Pour peu qu’on réfléchisse en s’efforçant d’être calme, on se rend bien compte que le sentiment de culpabilité est constamment présent dans la vie affective, comme en sommeil et prêt à se réveiller à la moindre occasion. Je veux dire par là qu’il n’est pas « accidentel » de se sentir coupable ; c’est une virtualité toujours présente et prête à se manifester. Dans la vie courante, l’important est que le surgissement ne se produise pas trop en dehors d’une culpabilité réelle, c’est-à-dire d’une situation où l’on a réellement été l’auteur d’une souffrance ou d’un désordre négatif (car il peut y avoir, parfois, des désordres positifs, qui bouleversent un ordre devenu étouffant…). L’important est aussi que ce sentiment ne submerge pas le sujet qui l’éprouve, et soit, proportionné, si l’on peut ainsi parler, à ce qui s’est passé. Sinon, les frontières sont vite franchies de « l’univers morbide de la faute ». (…)

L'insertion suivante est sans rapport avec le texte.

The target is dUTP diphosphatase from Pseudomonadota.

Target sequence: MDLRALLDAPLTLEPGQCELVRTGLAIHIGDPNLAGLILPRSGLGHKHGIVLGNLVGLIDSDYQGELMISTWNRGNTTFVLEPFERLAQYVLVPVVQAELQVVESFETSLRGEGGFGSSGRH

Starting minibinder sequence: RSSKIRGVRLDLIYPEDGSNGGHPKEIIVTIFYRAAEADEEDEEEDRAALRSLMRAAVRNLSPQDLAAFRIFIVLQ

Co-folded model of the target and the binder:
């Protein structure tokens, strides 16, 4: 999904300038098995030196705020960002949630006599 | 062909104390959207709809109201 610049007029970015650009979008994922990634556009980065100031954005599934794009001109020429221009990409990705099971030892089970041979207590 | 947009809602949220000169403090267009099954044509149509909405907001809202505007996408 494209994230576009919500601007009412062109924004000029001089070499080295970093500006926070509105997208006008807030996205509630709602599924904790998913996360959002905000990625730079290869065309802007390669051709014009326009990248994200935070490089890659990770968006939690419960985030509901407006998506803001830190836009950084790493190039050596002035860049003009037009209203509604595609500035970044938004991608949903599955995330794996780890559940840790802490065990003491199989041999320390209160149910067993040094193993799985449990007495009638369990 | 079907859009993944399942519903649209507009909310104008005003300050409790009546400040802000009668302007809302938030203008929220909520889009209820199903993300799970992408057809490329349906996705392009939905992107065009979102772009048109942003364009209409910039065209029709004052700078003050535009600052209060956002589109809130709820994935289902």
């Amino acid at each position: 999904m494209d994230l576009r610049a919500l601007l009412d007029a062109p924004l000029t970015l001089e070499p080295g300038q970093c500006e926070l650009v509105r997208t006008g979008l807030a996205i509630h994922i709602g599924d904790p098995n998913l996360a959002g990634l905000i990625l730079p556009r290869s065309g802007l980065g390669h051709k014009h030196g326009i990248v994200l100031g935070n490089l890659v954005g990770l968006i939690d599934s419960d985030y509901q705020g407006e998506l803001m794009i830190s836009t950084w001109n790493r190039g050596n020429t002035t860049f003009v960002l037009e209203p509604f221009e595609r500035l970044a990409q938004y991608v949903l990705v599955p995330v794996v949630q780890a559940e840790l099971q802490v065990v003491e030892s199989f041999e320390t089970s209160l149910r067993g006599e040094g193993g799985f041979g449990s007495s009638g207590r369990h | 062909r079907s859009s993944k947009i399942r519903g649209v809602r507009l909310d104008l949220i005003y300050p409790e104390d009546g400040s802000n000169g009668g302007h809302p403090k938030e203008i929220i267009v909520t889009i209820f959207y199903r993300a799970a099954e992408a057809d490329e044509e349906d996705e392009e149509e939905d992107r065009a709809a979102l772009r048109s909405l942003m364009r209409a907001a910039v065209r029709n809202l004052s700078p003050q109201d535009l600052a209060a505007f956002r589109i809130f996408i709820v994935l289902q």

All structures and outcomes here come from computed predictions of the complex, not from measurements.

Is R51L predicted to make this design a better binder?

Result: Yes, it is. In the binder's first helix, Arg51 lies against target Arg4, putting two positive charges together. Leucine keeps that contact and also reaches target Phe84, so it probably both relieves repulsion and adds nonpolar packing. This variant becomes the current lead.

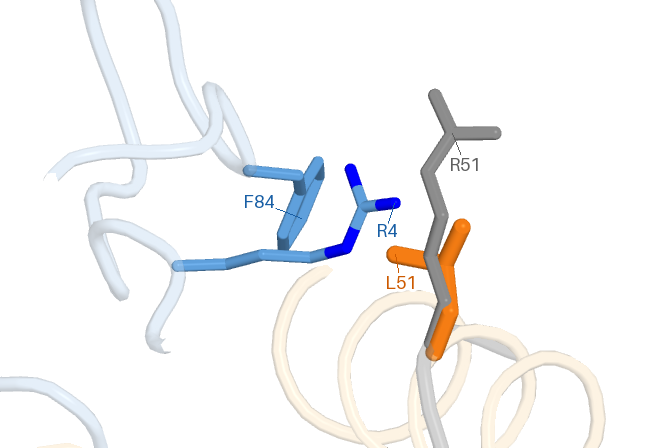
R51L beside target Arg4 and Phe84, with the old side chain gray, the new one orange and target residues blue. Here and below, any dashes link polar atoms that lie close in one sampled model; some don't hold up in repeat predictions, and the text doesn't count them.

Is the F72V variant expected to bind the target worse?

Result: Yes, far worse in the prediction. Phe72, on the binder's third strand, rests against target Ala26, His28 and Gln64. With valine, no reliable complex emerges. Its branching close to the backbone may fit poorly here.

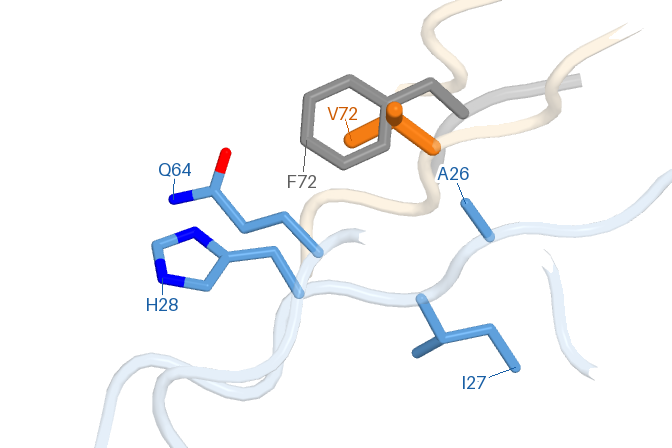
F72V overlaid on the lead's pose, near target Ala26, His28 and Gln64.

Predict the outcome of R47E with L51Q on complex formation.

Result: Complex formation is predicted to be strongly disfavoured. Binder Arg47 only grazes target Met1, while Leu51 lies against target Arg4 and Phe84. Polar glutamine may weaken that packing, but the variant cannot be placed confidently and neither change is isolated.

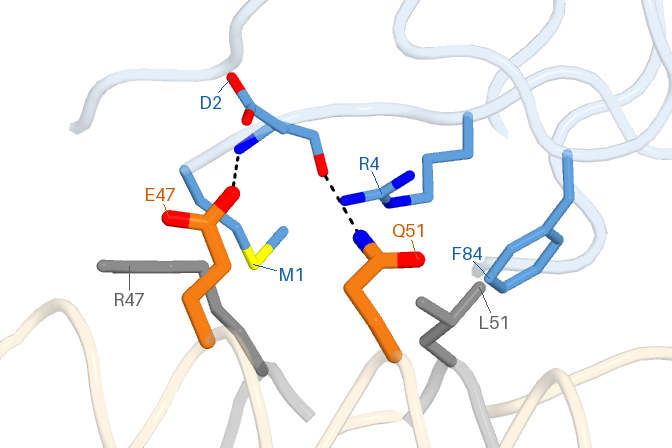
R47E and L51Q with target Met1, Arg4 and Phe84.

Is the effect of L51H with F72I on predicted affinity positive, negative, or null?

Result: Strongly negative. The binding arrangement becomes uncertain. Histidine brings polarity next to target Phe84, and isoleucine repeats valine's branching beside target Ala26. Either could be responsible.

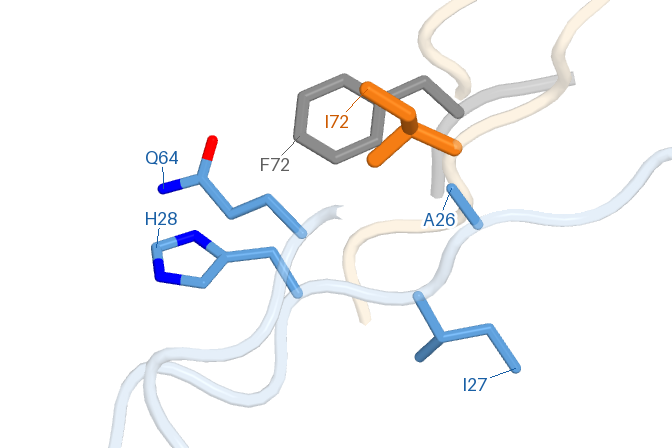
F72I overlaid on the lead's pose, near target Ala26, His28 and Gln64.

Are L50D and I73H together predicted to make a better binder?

Cet homme, Ieshouah de Nazareth, qui n’était humainement rien d’extraordinaire – ni « docteur », ni aristocrate, ni « membre du clergé » - un humble sorti des humbles – cet homme donc a été perçu progressivement, par ceux qui n’étaient pas prisonniers d’un système, comme étant personnellement la parole qui cherchait à s’articuler depuis Abraham. Le Verbe ; non plus le « porte-parole », comme étaient les prophètes, mais la parole elle-même. « Dieu » qui s’exprime dans l’humble réel de l’existence et non dans de spectaculaires « liturgies ».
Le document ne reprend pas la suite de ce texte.